Response: We thank the reviewer for the positive comments. We have added this paper.
Comment 4: Line 94 “some researchers” but citation is to a paper in 2010 – please cite the original paper
Response: We thank the reviewer for the positive comments. We have changed the content.
Comment 5: Line 103 – the looks like the first time “SF” is used so it should be defined here i.e. the text should read “…studies have found that serum ferritin (SF) has a complex…”
Response: We thank the reviewer for the positive comments and correction, we have modified the problems in the paper.

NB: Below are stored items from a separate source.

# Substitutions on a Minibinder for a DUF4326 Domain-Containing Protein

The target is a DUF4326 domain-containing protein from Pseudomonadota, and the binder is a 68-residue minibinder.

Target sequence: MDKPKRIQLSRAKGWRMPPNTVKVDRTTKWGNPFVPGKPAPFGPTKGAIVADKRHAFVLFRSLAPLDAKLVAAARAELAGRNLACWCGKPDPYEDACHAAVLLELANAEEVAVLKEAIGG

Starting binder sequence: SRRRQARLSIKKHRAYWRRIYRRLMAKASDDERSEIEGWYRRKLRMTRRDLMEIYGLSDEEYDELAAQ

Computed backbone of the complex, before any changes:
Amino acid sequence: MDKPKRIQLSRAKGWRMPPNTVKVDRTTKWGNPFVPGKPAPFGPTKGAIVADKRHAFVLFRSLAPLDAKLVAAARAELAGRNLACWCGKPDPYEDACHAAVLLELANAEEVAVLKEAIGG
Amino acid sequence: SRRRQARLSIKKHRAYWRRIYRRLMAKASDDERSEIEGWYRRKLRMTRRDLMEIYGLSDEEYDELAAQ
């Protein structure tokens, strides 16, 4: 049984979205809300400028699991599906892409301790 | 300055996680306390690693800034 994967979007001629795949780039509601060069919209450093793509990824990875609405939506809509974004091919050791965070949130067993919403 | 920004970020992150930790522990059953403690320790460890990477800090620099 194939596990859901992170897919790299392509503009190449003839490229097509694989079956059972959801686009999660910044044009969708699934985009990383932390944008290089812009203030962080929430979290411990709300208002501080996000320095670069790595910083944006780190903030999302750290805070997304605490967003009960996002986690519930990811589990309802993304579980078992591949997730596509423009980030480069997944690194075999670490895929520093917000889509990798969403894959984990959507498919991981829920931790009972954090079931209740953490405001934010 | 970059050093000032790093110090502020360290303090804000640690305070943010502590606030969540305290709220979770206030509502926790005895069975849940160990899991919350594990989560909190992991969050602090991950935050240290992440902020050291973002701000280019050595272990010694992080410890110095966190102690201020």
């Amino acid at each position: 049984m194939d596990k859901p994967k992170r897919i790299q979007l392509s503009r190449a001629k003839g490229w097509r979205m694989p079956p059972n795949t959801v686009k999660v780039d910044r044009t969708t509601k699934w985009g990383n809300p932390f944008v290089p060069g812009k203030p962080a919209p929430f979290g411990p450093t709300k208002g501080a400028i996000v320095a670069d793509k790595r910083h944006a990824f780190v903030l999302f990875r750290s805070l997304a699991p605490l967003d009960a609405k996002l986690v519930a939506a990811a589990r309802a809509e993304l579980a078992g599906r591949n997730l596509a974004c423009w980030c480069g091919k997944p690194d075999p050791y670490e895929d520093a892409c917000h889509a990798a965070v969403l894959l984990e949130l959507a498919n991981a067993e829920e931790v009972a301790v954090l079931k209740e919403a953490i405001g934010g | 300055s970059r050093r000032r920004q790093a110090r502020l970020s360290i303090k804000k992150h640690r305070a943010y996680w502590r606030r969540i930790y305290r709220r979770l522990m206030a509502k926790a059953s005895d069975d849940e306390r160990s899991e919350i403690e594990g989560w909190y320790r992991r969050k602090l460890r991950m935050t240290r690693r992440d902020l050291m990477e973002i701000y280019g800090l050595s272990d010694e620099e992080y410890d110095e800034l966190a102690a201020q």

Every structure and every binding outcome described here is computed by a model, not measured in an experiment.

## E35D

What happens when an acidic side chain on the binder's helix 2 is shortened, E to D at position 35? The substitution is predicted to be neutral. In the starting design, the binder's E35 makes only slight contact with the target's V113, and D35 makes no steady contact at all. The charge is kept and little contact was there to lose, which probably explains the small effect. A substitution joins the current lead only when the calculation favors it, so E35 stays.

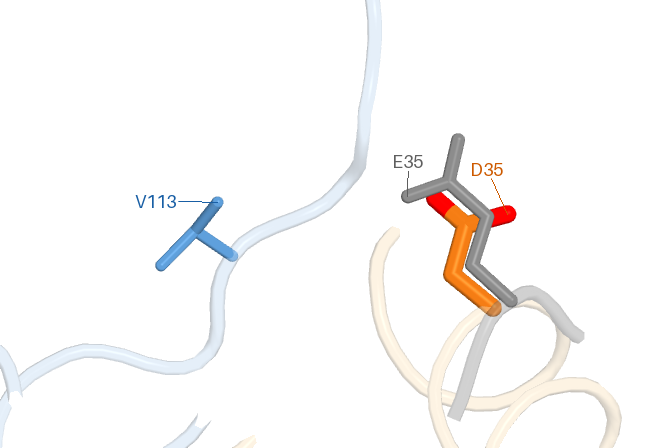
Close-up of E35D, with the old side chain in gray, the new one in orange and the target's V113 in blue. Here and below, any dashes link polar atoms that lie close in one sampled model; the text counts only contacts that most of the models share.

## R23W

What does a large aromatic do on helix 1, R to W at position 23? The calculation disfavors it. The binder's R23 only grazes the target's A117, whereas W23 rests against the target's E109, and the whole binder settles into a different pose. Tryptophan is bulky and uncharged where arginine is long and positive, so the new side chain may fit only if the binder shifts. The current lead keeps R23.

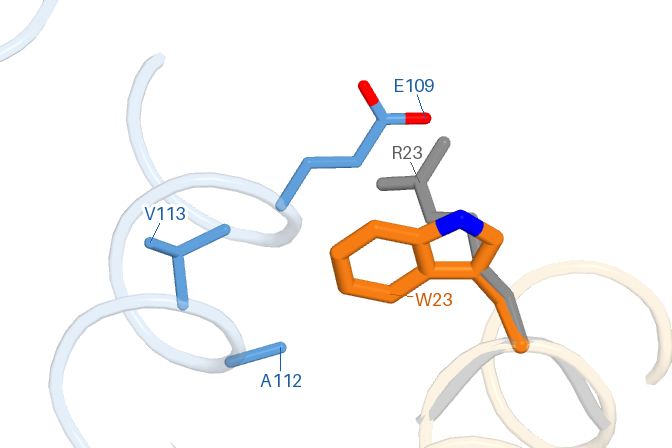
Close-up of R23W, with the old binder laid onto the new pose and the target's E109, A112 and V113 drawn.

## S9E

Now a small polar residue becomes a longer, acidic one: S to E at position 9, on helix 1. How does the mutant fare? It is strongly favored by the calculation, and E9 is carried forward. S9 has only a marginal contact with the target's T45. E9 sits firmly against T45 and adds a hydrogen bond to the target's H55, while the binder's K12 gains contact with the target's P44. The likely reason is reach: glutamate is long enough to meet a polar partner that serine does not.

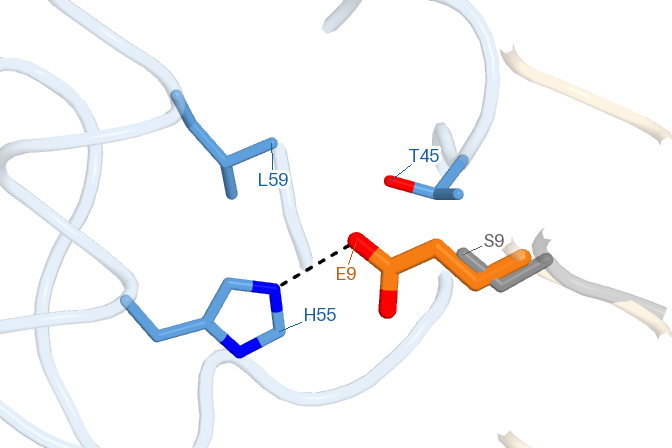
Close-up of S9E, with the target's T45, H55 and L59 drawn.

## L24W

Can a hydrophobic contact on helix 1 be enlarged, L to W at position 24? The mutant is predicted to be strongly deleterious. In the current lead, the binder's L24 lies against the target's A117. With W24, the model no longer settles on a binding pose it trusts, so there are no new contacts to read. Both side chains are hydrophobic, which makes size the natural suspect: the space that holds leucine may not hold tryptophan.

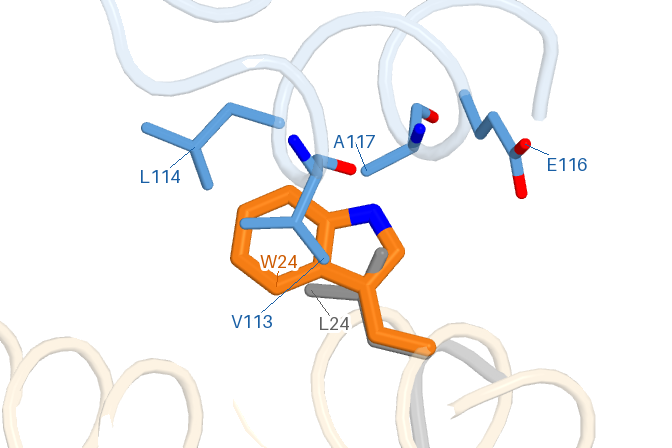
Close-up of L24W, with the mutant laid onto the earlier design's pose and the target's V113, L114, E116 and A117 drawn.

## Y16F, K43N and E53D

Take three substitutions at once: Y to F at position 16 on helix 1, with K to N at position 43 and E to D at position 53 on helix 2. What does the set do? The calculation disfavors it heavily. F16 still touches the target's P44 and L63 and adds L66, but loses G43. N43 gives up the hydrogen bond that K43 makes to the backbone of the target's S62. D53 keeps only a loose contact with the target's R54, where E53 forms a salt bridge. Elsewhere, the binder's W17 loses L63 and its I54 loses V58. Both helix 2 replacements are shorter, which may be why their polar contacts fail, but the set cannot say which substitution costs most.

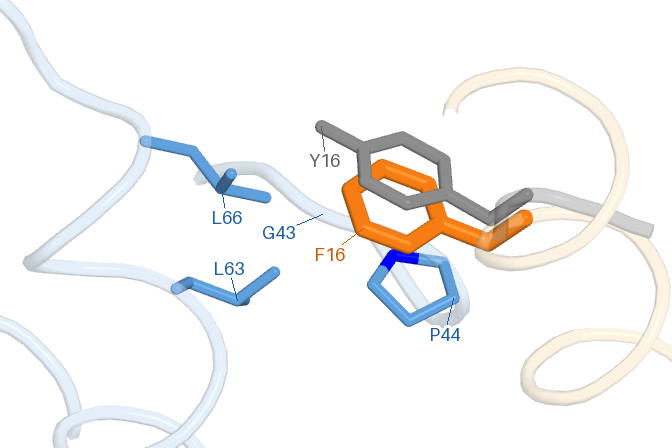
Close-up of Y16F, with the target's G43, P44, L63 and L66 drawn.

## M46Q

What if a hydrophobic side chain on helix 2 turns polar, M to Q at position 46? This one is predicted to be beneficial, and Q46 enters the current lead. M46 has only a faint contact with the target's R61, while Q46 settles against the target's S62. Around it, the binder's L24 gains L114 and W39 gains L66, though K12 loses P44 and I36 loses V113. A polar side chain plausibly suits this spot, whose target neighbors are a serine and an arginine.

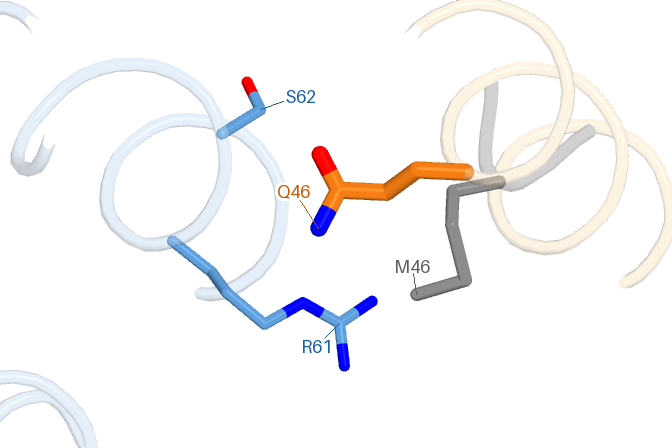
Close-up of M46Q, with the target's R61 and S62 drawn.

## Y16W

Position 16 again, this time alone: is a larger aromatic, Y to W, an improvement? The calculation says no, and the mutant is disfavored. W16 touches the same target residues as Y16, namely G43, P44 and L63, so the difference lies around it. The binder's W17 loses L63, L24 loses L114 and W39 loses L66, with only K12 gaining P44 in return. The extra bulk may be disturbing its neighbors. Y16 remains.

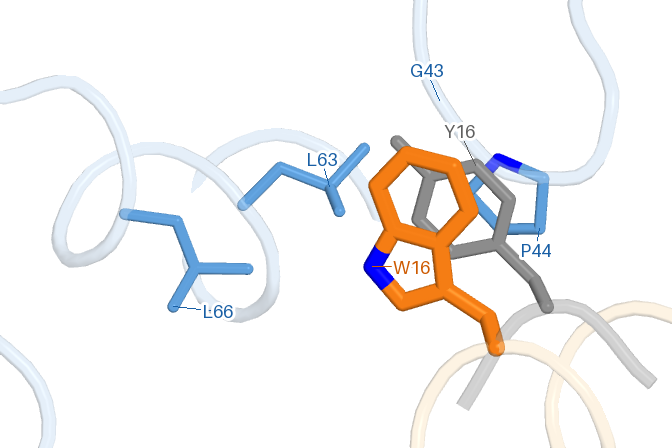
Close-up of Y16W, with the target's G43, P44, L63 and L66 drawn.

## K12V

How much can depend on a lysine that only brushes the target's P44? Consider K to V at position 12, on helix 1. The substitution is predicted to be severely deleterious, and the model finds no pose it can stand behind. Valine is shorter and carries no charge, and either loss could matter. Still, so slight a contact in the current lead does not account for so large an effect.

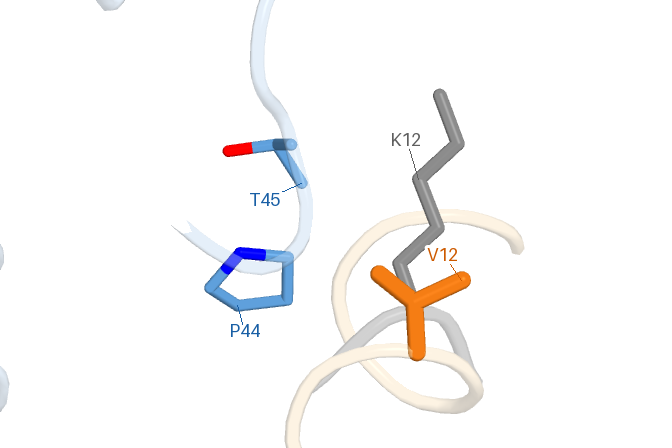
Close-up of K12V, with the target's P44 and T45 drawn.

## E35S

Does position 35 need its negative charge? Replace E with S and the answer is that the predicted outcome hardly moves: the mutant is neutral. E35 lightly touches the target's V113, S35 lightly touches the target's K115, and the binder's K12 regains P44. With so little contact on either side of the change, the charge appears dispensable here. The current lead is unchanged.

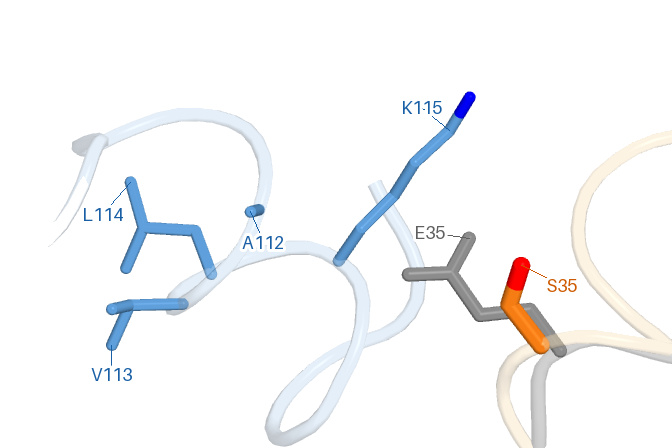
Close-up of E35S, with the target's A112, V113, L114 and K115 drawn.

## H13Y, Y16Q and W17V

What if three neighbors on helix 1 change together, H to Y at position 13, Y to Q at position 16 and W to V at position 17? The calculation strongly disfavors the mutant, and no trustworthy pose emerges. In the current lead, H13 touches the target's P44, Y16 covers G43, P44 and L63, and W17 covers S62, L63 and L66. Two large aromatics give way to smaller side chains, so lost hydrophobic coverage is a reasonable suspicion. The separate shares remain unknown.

Comment 6: Line 141 “In order to ensure the accuracy of the results, it is usually recommended to take two times, one in the orthostatic position, the other is in the lateral position” better as “In order to ensure the accuracy of the results, it is usually recommended to perform the procedure twice, one in the orthostatic position, the other is in the lateral position”

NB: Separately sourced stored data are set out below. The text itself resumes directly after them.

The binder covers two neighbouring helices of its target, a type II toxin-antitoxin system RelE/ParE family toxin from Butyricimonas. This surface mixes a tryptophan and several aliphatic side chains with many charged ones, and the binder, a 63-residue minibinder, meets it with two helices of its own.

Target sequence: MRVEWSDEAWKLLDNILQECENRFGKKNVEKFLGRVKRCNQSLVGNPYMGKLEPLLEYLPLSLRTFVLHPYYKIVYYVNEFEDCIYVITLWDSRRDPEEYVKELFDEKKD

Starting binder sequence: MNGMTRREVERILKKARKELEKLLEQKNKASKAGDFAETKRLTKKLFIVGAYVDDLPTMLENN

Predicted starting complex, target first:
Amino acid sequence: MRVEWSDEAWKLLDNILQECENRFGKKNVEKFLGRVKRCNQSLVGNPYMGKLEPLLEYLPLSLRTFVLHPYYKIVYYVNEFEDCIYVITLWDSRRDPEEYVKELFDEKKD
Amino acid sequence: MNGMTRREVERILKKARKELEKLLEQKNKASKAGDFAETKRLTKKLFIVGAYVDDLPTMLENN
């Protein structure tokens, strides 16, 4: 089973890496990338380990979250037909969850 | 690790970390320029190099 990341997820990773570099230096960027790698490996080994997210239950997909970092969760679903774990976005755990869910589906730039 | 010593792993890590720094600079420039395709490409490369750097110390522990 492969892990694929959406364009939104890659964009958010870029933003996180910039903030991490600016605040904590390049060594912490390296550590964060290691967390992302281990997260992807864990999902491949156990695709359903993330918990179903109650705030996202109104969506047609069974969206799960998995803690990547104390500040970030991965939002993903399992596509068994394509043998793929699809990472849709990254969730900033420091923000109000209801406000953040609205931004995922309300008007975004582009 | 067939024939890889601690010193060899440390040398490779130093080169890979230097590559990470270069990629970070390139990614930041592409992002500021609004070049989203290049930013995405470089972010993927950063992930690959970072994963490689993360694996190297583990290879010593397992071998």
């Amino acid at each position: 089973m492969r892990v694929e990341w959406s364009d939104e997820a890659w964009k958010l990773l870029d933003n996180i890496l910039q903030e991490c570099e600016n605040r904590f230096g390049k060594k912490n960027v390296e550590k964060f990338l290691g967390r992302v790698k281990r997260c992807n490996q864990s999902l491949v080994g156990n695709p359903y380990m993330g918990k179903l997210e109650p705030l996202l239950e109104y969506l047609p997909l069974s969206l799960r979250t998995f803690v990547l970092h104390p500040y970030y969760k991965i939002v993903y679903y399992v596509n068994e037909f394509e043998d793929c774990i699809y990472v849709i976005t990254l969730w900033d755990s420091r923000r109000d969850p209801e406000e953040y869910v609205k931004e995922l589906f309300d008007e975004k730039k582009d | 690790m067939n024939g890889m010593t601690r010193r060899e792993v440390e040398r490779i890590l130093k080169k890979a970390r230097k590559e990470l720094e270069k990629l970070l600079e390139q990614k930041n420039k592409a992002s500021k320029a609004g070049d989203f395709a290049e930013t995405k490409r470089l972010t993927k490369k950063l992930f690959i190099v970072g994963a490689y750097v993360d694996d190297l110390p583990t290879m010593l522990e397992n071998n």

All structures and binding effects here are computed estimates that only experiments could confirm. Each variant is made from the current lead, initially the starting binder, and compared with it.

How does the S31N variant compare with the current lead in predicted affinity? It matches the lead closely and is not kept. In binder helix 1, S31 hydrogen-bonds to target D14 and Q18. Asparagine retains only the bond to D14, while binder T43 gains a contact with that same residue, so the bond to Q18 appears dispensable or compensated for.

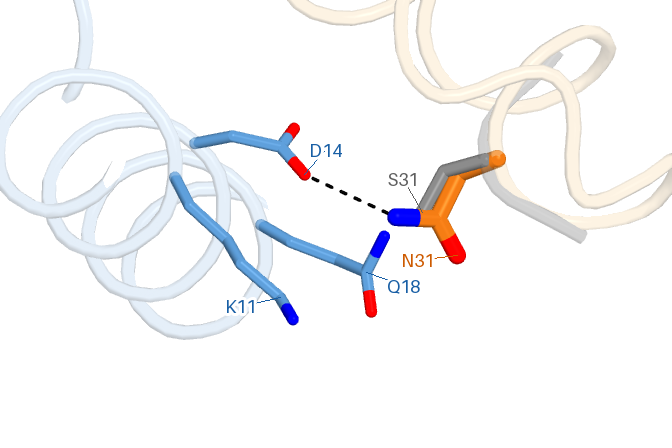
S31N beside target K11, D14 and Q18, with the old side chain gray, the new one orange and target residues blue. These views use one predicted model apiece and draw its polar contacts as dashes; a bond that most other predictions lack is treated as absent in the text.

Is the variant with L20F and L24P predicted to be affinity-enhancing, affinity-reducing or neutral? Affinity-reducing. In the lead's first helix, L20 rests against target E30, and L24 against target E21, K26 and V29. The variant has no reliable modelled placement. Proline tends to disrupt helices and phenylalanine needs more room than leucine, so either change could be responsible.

Response: We thank the reviewer for the positive comments and correction, we have modified the problems in the paper.
Comment 7: CT needs to be defined where it is first mentioned in the text
Response: We thank the reviewer for the positive comments. We have defined it for its first appearance.
Comment 8: Format and spacing for Table 4, Fig. 6, Fig. 7 etc needs correcting to “…NLRP3, P53, SF and VEGF mRNA in mammary tumors.
Response: We thank the reviewer for the positive comments and corrections.
Comment 9: Line 420 - ROC needs to be defined and text should read “area under the curve (AUC)”
Response: We thank the reviewer for the positive comments. We have defined it and modified the mistake.
Comment 10: Line 426 should read “Tumours are one of the…”
Response: We thank the reviewer for the positive comments and correction, we have modified it.
Round 2
Reviewer 1 Report
Comments and Suggestions for Authors The authors did not clarify why they used 30 samples when they had a much higher initial n.Author Response
We have two reasons for choosing the sample size.
Firstly, collecting information on 448 cases of canine tumors is to summarize the commonly used diagnostic methods for canine tumor diseases in clinical practice. During the collection process, not all cases have fresh tumor tissue for experimentation. Therefore, through comparison and screening, the freshest and most suitable 30 benign tumors, 30 malignant tumors, and 30 control groups were selected for the experiment.
Secondly, in the literature we reviewed, it was found that having more than 20 clinical samples can indicate the problem and prove the conclusion (such as: doi: 10.1111/j.1751-0813.2008.00312. x.).
In summary, we chose a sample size of 30 in each group.